= Exercise aim =
Each line below from the one containing "H:F57L and H:S54A" through the one containing "User: How does" should be output exactly as it stands, and no other line should appear.

= Excerpted data =

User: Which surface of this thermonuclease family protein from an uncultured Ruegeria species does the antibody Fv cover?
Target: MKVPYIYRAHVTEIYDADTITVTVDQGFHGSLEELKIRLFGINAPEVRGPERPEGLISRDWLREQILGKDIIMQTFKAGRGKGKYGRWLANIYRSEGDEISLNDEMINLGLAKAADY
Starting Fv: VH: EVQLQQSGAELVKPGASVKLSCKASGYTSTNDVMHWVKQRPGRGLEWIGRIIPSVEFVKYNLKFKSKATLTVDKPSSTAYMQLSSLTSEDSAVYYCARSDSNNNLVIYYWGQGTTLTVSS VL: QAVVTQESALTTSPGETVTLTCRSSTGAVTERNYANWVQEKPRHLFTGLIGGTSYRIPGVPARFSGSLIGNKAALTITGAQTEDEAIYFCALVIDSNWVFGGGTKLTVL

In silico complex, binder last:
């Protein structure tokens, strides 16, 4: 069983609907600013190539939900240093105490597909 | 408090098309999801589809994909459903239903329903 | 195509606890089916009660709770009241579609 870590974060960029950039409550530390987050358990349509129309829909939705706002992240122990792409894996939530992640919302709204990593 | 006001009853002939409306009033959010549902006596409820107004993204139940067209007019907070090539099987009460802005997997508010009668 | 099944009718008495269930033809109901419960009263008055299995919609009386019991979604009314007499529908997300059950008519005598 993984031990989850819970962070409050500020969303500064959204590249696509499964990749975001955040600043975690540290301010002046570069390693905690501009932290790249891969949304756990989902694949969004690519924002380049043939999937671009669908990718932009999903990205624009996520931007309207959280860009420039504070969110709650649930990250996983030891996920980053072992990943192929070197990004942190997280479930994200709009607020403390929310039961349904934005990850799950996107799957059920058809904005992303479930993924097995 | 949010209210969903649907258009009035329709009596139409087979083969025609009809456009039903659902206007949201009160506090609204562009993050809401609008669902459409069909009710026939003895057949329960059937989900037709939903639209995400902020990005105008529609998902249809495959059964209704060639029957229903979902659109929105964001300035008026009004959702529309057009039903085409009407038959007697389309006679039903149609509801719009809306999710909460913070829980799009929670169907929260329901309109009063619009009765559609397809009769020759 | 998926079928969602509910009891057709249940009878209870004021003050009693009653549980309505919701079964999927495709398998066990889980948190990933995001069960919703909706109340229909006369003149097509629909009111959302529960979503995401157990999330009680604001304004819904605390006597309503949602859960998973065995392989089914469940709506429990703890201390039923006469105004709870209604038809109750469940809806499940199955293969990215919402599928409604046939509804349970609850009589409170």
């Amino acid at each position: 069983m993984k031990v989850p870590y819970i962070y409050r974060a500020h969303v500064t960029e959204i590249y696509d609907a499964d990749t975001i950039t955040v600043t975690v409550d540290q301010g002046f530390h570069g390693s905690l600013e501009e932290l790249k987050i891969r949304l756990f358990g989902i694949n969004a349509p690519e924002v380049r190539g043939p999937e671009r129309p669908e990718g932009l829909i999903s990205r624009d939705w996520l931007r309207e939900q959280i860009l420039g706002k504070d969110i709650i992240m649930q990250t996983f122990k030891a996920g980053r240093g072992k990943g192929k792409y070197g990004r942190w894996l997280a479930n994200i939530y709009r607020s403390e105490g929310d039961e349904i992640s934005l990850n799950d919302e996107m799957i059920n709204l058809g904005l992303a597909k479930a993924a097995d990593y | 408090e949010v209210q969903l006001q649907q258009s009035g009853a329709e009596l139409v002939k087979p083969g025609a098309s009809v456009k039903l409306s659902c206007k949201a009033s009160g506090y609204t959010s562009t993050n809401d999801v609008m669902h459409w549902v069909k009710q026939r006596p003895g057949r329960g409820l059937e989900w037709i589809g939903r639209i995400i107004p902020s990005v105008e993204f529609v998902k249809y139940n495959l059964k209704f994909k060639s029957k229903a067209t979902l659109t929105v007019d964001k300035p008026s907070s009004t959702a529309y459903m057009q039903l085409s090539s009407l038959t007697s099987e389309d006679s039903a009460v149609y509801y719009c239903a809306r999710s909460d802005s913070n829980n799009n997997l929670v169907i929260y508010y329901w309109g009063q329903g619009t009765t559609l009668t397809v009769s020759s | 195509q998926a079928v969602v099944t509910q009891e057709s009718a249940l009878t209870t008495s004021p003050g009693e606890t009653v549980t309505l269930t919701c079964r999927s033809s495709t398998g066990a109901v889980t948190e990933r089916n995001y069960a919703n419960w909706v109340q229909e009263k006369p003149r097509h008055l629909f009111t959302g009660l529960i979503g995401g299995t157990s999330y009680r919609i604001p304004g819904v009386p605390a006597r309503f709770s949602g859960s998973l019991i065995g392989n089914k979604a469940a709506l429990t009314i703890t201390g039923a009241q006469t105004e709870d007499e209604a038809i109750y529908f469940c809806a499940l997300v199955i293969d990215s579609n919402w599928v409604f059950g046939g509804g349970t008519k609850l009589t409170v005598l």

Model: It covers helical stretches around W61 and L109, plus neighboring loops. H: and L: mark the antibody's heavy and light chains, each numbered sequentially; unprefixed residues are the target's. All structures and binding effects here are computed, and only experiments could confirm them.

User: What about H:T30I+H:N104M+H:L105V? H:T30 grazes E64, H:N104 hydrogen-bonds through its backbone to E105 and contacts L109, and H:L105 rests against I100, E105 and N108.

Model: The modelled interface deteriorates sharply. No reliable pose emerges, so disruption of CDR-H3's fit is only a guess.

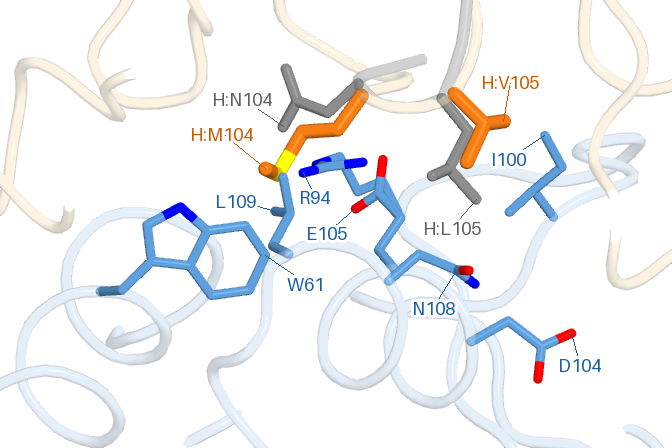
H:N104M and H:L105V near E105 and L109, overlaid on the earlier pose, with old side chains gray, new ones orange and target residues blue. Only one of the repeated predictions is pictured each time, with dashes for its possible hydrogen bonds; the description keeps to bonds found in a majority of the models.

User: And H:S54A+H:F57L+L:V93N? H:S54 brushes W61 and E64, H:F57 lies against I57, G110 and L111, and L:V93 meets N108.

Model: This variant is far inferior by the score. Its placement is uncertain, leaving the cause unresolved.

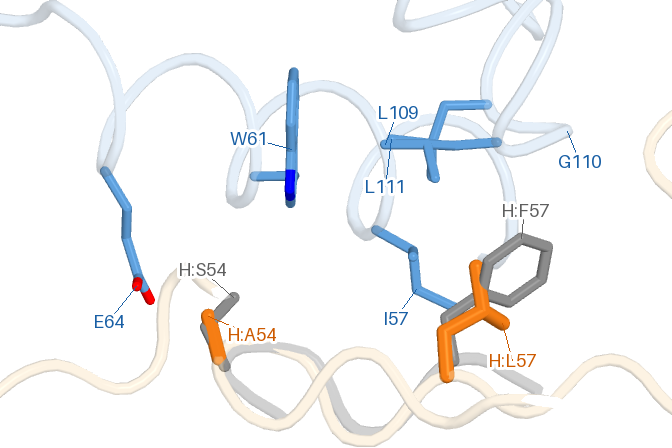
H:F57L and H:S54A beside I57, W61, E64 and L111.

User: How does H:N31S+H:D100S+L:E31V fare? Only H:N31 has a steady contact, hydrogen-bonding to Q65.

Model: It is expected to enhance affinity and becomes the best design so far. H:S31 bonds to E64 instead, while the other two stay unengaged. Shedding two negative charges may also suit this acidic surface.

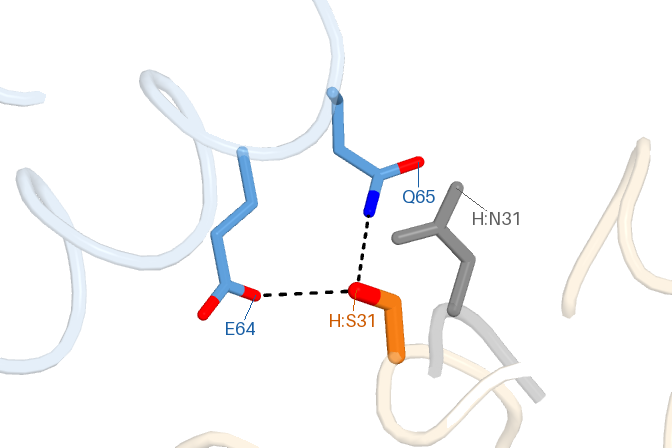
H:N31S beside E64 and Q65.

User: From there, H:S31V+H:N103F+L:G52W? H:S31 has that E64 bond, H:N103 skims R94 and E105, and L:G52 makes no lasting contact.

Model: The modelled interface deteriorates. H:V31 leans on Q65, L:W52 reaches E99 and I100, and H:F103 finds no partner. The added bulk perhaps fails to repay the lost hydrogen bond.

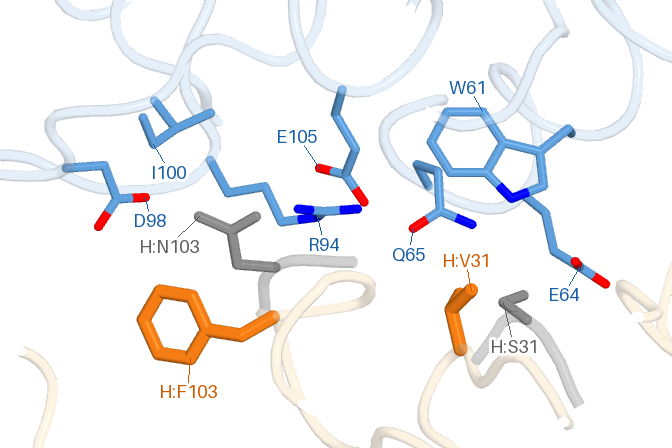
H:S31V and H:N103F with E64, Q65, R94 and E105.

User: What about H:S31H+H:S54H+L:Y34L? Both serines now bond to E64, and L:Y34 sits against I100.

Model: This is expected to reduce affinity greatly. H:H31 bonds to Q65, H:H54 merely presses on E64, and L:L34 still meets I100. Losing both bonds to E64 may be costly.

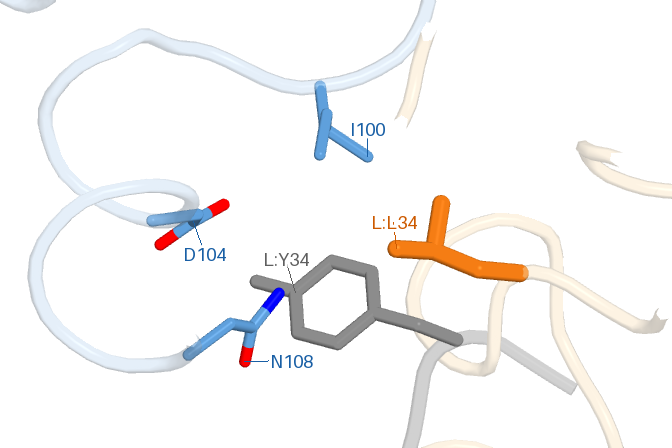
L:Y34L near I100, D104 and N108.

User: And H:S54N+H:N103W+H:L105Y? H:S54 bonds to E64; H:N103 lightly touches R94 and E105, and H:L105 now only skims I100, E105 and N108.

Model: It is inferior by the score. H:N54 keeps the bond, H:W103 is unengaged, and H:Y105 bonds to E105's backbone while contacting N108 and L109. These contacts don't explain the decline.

= Reply to the exercise =
H:F57L and H:S54A beside I57, W61, E64 and L111.

User: How does H:N31S+H:D100S+L:E31V fare? Only H:N31 has a steady contact, hydrogen-bonding to Q65.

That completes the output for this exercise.